__INSTRUCTIONS FOR THE TASK__.
Search the entries for the word "binding" and pull out each line that has it.

__STUDY MATERIAL__.
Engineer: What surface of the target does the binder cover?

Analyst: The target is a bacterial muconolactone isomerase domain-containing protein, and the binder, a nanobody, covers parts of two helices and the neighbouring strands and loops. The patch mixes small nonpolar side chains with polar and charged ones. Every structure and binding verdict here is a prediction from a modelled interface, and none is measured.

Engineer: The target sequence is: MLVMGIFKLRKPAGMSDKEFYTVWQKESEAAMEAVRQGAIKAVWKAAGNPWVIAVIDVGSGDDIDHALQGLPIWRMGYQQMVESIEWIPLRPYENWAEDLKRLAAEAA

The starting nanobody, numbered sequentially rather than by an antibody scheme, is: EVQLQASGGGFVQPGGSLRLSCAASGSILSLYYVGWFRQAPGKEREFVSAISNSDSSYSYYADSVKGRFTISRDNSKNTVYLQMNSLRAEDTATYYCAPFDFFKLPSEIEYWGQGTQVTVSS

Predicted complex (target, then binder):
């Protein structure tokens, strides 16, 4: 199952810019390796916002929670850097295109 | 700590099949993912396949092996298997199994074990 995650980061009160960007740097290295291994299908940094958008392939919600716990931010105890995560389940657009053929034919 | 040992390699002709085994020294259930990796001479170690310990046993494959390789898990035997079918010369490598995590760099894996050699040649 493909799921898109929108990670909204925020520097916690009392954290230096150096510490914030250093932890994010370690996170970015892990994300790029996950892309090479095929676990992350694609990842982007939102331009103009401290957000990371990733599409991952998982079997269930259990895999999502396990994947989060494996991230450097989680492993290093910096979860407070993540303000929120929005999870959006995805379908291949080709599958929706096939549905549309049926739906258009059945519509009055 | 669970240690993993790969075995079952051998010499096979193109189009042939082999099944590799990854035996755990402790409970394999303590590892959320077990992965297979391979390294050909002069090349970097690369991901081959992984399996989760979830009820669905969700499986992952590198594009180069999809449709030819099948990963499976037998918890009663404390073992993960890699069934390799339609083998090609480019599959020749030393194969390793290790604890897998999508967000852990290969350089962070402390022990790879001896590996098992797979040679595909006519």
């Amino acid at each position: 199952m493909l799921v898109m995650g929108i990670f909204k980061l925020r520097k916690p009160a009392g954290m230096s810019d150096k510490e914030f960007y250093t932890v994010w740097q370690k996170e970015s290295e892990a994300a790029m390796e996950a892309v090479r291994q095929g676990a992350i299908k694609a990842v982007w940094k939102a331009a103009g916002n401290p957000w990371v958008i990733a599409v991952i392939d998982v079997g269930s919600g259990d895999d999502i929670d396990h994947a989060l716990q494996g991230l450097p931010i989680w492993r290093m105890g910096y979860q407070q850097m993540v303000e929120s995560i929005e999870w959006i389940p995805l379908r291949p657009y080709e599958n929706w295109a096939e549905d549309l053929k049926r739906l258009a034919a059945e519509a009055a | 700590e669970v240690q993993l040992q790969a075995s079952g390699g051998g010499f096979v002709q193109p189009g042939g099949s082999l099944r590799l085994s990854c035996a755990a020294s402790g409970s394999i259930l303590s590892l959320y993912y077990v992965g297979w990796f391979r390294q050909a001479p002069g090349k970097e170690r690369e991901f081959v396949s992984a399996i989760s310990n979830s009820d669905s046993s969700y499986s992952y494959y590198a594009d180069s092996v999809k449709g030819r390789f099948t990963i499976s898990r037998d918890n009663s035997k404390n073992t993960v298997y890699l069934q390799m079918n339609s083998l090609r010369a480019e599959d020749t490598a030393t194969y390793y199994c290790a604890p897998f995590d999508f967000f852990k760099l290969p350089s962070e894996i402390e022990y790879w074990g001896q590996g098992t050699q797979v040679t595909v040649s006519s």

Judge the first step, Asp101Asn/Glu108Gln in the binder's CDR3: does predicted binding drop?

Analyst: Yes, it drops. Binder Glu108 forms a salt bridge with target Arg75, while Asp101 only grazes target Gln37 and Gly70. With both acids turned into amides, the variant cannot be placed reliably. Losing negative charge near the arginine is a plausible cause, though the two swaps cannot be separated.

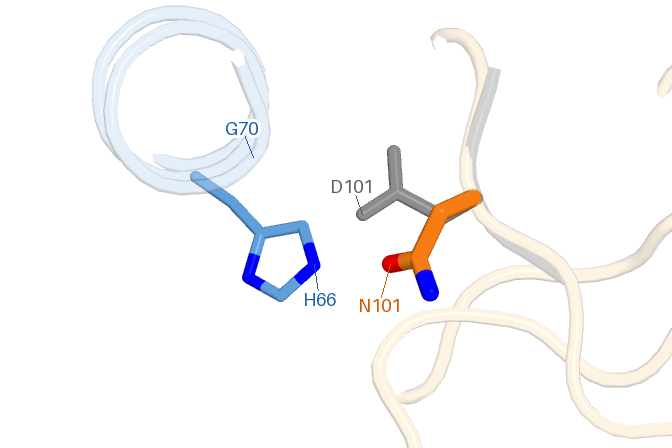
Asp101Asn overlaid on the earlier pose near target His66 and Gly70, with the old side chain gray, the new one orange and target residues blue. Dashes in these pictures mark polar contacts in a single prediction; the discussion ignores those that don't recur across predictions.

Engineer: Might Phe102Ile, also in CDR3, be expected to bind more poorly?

__TASK RESULT__.
Analyst: The target is a bacterial muconolactone isomerase domain-containing protein, and the binder, a nanobody, covers parts of two helices and the neighbouring strands and loops. The patch mixes small nonpolar side chains with polar and charged ones. Every structure and binding verdict here is a prediction from a modelled interface, and none is measured.
Judge the first step, Asp101Asn/Glu108Gln in the binder's CDR3: does predicted binding drop?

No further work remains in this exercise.